_TRY IT_. In the records below, find each line containing the word "scores" and copy it.

[Dataset items]

>>

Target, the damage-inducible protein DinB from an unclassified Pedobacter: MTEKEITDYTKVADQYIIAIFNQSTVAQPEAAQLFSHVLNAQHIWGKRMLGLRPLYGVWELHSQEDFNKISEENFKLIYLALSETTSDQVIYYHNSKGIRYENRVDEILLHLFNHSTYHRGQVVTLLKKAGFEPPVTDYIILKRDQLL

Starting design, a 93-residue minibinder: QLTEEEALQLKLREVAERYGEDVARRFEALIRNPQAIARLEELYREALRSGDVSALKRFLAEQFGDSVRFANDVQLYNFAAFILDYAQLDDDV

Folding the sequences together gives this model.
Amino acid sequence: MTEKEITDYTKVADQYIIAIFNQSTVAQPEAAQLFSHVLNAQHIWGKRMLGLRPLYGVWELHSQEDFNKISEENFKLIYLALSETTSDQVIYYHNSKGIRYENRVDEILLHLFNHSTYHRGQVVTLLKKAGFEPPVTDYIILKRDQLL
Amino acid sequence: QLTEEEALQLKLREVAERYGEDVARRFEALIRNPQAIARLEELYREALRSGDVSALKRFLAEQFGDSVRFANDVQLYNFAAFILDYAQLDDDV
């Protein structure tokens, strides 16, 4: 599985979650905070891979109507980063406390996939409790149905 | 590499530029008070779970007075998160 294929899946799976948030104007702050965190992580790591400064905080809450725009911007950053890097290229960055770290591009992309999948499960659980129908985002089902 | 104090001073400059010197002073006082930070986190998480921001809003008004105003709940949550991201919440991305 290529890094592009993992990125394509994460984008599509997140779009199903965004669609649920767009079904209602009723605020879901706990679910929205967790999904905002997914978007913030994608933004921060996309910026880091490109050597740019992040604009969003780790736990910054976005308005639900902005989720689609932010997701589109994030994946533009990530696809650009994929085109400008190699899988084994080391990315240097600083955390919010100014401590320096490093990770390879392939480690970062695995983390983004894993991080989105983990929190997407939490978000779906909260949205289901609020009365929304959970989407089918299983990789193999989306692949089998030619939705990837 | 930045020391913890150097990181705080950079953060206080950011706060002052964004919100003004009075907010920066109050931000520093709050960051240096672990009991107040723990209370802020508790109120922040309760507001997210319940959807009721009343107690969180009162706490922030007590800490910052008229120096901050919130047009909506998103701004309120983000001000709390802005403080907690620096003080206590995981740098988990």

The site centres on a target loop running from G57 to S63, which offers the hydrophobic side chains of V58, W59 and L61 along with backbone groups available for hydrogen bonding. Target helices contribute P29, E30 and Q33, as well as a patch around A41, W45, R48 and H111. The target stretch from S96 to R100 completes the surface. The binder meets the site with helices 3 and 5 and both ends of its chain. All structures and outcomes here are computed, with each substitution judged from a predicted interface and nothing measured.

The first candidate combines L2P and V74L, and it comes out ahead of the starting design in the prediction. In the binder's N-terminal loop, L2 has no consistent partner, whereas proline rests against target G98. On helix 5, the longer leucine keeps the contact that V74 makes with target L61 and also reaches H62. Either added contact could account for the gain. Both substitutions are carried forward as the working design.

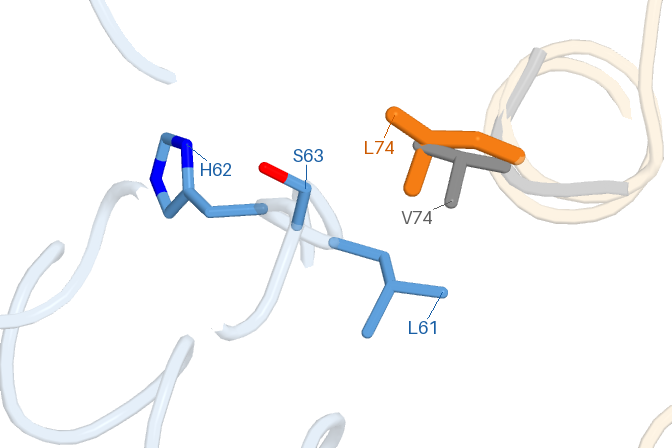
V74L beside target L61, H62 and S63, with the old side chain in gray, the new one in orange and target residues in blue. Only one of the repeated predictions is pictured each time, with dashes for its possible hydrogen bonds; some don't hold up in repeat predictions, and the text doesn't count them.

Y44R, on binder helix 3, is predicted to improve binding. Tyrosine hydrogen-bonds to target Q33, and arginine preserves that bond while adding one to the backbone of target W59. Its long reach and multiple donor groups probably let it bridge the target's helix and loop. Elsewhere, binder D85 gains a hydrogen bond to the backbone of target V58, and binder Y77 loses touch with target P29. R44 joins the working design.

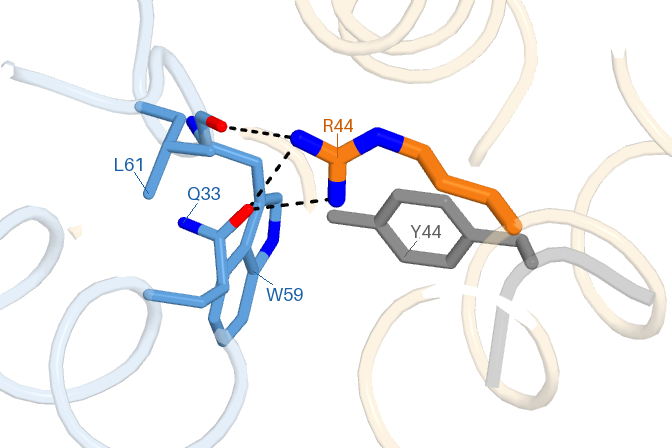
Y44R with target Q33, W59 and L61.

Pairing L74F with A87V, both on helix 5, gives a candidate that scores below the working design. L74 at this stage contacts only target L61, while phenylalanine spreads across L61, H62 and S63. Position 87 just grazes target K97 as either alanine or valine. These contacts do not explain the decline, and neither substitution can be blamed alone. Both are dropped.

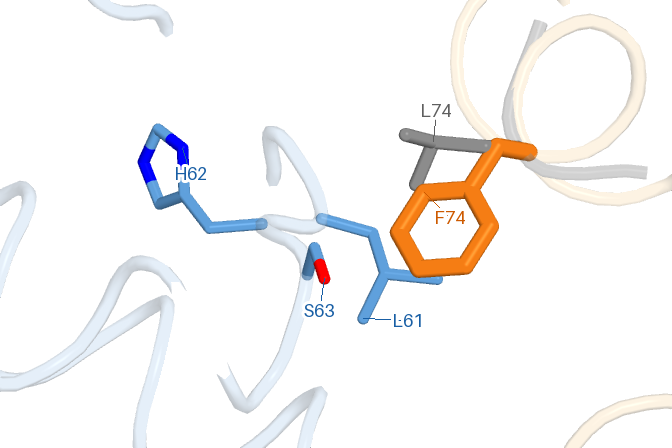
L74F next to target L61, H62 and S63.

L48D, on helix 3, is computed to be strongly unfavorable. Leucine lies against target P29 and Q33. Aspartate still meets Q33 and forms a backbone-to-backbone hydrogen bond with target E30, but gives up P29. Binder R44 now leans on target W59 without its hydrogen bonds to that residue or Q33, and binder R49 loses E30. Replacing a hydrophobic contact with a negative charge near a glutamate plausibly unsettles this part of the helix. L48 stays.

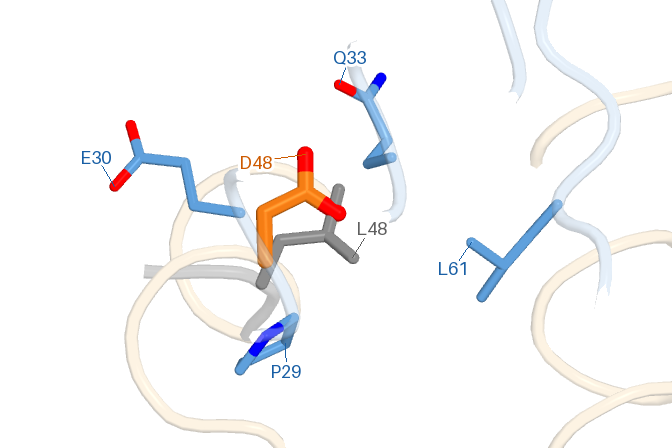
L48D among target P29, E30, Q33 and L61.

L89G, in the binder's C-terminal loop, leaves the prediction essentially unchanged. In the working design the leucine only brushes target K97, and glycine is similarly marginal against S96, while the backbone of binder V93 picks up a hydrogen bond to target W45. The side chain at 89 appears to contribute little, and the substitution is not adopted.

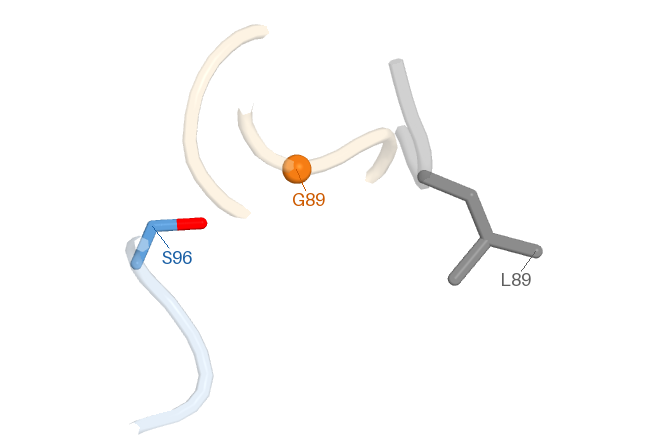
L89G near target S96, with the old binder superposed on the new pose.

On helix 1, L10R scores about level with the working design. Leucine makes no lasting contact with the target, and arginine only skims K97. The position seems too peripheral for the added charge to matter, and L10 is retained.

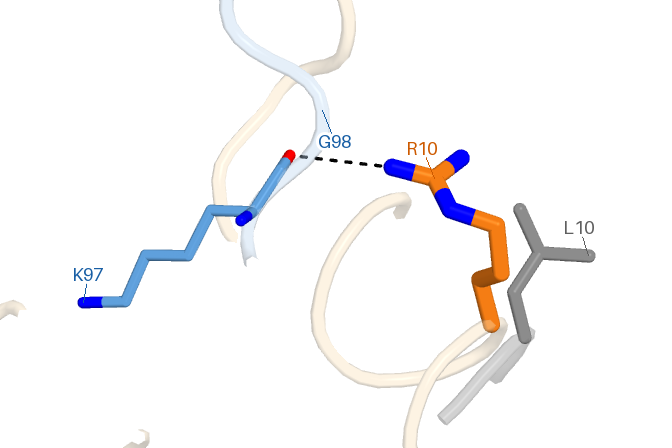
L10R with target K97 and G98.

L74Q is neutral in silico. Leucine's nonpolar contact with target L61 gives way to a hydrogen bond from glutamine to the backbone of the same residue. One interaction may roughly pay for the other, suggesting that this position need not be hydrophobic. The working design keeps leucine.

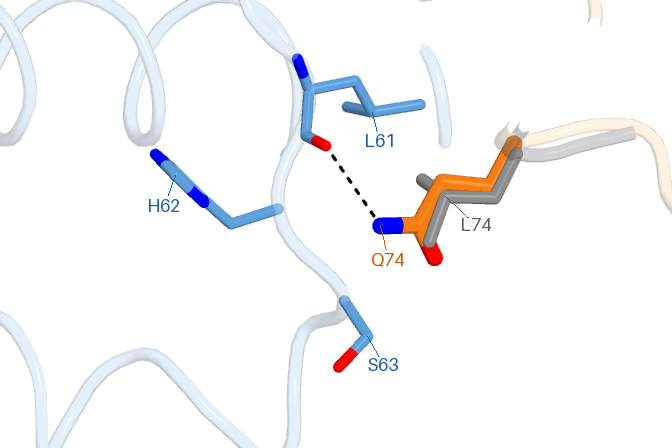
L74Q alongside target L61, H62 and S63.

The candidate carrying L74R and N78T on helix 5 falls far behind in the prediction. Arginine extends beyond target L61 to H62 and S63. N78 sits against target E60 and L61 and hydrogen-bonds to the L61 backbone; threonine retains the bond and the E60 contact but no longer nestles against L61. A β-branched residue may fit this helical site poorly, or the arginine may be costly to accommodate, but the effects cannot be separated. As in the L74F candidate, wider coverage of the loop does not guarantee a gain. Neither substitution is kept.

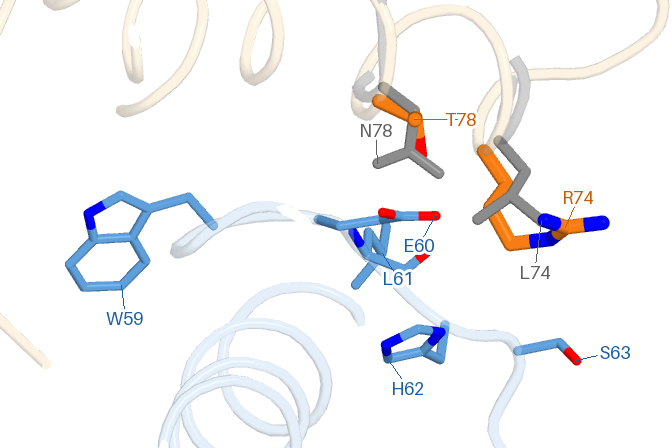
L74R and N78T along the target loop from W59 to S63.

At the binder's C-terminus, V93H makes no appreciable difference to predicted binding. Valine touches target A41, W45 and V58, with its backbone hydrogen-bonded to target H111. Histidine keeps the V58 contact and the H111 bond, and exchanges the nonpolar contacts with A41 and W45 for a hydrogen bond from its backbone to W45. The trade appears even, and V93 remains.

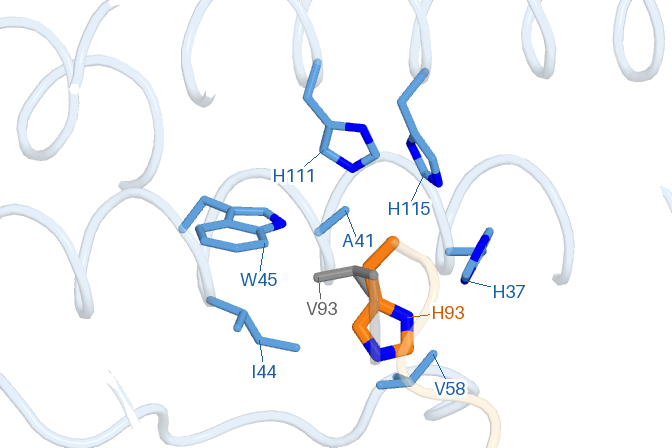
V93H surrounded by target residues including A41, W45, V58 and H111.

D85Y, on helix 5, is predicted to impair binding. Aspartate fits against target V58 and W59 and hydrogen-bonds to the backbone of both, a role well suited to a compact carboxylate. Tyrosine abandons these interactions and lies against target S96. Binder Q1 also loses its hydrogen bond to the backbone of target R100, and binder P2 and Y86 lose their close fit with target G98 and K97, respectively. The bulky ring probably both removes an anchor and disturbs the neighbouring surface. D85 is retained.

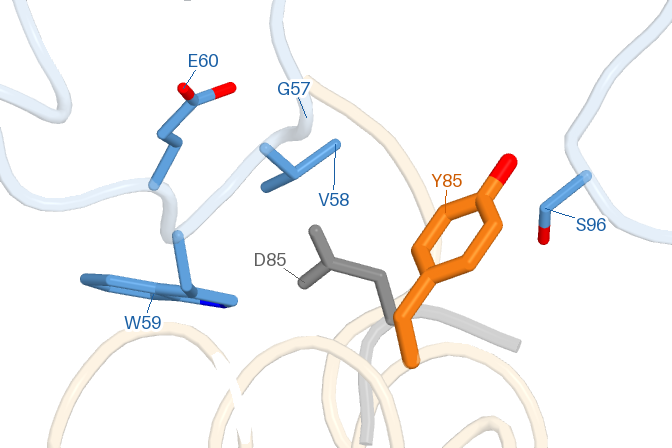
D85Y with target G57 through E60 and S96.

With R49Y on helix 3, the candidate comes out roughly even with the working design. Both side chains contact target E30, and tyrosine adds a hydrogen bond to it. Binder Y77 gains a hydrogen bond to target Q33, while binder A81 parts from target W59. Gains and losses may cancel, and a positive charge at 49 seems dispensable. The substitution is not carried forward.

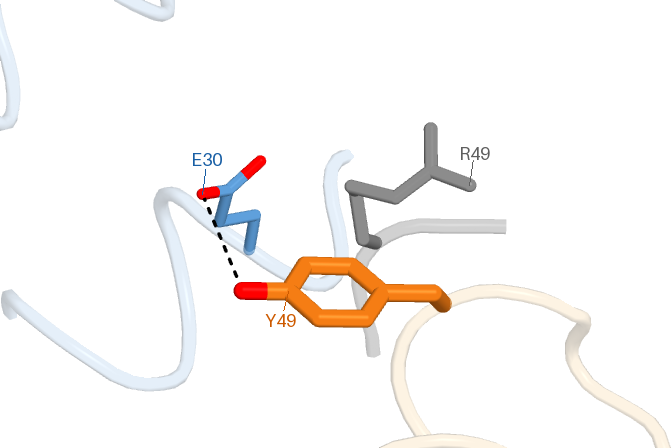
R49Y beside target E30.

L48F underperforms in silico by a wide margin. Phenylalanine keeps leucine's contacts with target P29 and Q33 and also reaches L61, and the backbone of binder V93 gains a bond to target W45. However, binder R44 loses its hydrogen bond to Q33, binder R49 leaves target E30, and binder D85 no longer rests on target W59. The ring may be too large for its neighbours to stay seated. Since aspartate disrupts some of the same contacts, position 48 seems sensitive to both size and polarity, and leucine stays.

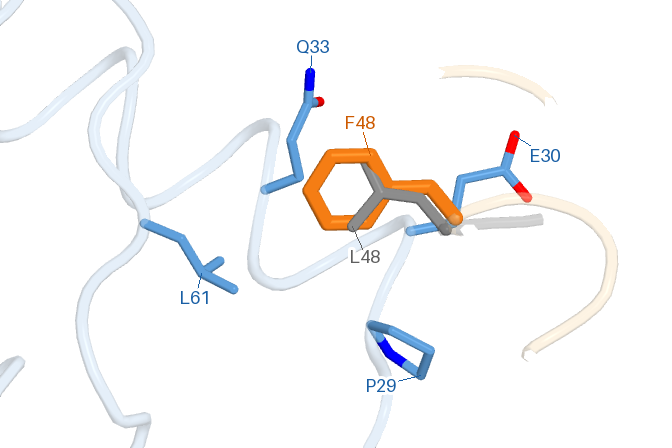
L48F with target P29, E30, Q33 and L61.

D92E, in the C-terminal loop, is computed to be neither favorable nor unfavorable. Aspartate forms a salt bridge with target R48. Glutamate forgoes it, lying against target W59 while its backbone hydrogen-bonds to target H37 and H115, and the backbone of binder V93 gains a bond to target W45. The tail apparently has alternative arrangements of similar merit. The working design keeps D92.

<<

_EXERCISE OUTPUT_.
Pairing L74F with A87V, both on helix 5, gives a candidate that scores below the working design. L74 at this stage contacts only target L61, while phenylalanine spreads across L61, H62 and S63. Position 87 just grazes target K97 as either alanine or valine. These contacts do not explain the decline, and neither substitution can be blamed alone. Both are dropped.
On helix 1, L10R scores about level with the working design. Leucine makes no lasting contact with the target, and arginine only skims K97. The position seems too peripheral for the added charge to matter, and L10 is retained.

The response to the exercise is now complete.